玩創校長:教育與情緒發泄的藩籬

當孩子或者學生犯錯,作為家長或者教師,一定要斥其非,指出他的不是,這是每一個關心孩子成長的成年人都必須要做的事情。但大家可曾見過,有家長會在街上歇斯底里地怒罵孩子?到底成年人是在發泄自己的情緒,還是在想幫助孩子糾正行為呢?這兩者之間的分別在哪? 試舉一個例子:有學生忘記帶功課,老師指斥他時說:「你為何不帶功課?」、「為什麼又忘記帶功課?」或是「不是提了你很多次嗎?你一次又一次忘記帶功課」等。大家認為,這位老師是在宣泄自己的不滿情緒,還是在教育學生呢? 我們可從幾個角度分析。 重複消極發問無助糾正 首先,當孩子做錯事時,若我們只是不斷地重複問他「為什麼」做這件錯事,表面上好像是真的想了解背後原因,但實際上孩子很難回答的。假若他知道自己為何不帶功課,他就不會忘記帶吧!其次,我們會很容易在學生面前覆述他曾犯過相類似的錯事,如說「你上星期又忘記帶」、「兩個星期前又忘記帶」或「我昨天明明提你了,你今天又忘記帶」,這種重複,只能讓孩子知道自己仍然沒辦法改善好,基本上與糾正行為沒有關聯的;再者,我們會重複說些消極沒意義的發問,例如:「你要我說多少次才記得呀?」、「為何A同學記得,你又不記得?」 這樣看來,老師說這些話都是在「發泄情緒」,而不是幫助學生改變行為的方法。 即使可以改變,也不過是孩子不想你再在他身上宣泄情緒而作出改變。這種「情緒勒索」,並不能真正改善到孩子的行為問題。 提出方案 與改善行為有關聯 但如果從教育學生的角度出發,大致可以分成三種做法。

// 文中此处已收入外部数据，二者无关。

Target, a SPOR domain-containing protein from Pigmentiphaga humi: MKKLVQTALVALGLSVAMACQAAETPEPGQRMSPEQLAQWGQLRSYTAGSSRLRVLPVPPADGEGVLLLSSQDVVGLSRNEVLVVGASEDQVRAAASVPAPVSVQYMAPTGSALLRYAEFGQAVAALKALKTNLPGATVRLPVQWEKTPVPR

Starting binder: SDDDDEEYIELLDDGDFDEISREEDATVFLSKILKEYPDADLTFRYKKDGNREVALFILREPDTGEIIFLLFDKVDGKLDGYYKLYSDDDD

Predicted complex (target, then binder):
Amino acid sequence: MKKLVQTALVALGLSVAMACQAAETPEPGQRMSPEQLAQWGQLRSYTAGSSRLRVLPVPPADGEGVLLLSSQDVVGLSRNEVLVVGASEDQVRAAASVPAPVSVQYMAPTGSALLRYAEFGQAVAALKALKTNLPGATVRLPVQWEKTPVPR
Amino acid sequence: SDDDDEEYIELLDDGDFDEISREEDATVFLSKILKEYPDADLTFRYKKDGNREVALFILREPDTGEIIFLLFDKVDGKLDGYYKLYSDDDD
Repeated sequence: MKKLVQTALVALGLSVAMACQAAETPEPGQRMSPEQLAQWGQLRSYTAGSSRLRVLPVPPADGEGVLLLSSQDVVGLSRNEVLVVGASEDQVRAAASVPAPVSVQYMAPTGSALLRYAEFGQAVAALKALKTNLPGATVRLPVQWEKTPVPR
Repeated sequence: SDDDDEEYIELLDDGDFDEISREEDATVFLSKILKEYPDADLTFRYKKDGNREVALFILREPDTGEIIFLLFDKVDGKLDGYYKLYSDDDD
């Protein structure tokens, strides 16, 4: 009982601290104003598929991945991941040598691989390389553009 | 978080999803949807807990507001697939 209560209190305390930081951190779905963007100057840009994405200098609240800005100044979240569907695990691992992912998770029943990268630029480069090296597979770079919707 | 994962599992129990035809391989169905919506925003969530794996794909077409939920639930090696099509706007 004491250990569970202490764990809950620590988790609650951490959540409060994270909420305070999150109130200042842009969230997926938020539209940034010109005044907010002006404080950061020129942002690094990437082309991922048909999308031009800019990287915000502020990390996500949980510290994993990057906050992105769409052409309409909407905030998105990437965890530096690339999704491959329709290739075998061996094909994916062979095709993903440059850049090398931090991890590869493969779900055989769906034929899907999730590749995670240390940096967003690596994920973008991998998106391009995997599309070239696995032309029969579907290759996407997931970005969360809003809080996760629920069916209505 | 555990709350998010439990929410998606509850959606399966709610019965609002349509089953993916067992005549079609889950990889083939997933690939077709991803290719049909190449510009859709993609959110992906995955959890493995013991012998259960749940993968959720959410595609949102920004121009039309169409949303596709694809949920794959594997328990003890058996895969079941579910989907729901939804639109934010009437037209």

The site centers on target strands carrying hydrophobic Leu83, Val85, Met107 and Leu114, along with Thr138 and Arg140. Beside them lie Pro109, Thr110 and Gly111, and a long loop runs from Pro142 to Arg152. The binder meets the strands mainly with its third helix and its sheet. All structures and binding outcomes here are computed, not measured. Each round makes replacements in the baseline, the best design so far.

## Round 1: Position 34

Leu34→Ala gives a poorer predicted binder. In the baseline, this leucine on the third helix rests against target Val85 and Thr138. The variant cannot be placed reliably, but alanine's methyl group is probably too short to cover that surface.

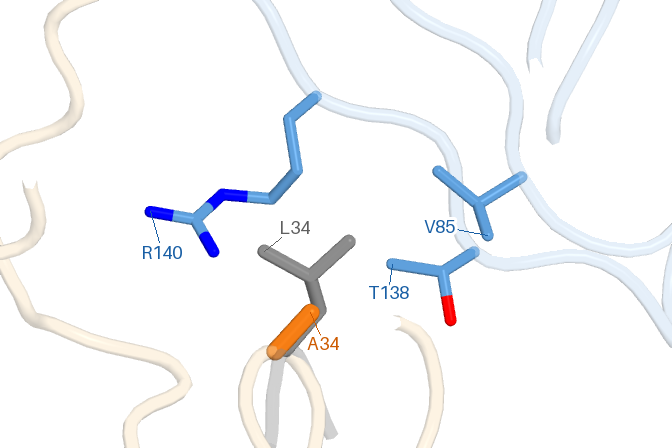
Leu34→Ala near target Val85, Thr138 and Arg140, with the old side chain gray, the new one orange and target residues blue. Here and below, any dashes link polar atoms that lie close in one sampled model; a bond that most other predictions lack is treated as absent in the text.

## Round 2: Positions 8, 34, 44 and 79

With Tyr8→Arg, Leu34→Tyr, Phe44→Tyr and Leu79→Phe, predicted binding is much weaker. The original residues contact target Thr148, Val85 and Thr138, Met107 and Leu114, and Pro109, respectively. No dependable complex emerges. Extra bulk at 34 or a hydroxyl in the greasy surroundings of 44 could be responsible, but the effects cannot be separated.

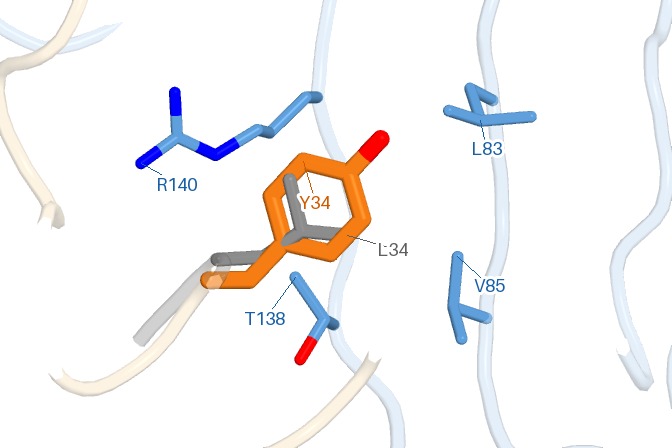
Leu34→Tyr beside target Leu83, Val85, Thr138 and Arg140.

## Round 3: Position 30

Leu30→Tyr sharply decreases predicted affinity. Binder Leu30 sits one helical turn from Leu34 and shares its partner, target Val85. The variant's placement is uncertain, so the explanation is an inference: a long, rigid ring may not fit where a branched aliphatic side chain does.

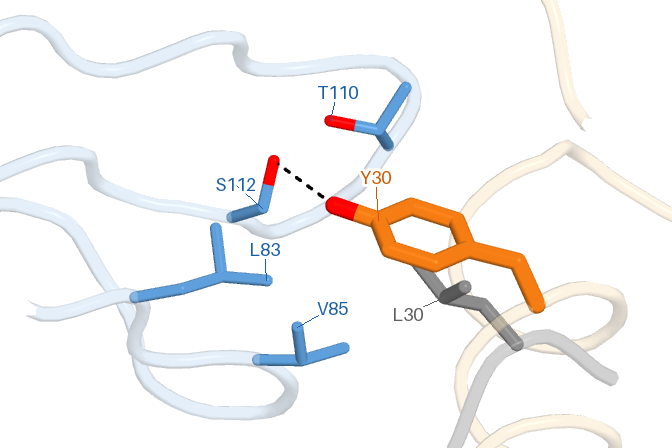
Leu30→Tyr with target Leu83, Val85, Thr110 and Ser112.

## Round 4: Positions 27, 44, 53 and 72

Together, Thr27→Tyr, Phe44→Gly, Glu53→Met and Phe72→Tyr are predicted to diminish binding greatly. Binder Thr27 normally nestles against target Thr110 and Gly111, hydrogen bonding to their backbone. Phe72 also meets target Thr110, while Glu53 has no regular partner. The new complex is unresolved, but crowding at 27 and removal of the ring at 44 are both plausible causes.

第一種是「正增強」,即跟孩子說「你今次忘記帶不要緊,但下次你記得帶時,我會獎你零食或者小禮物」,這種方法有助孩子提升動機,他會為獎賞而作出改變;第二種是「負增強」,即剝奪孩子喜歡的或是既有的利益,如說「因為你忘記交功課,所以罰你沒有小息時間」、「你今天不可以去公園玩」或者「不買你想要的玩具」,孩子會因為害怕失去他們的權利或喜歡的東西而改善行為。 說到這裏,我當然想提出更有意義的方法,就是注重改善行為方案的關聯性。 意思是,我們是否可以提出建議或要求孩子做某些行為,而那些行為是與需要改善的行為有關聯的呢?舉例跟孩子說:「你可否做個計劃表或者清單提醒自己交什麼功課?」或「你可以畫一幅四格漫畫提醒大家都要執拾好需要帶的東西嗎?」通過這些有意義或具相關性的行為,孩子就會明白到,自己做錯事所引伸的後果是會影響別人的,因此他們不是為了不被責罵或得到獎品而去作出改變,而是由衷地作出改變。 作為成年人,我們實在需要檢視一下自己如何處理孩子犯錯的態度,以免把情緒化的打鬧變成了合理化,甚至變成一種反射條件:當孩子一做錯,我們反射性的把一些說話或一些行為發泄在孩子身上。當孩子做錯時,我們發脾氣,其實他們不會看到自己的錯處,他們見到的,往往只是成年人罵他們的醜態。這樣,根本於事無補,也無助塑造孩子成為一個有良好品格的人。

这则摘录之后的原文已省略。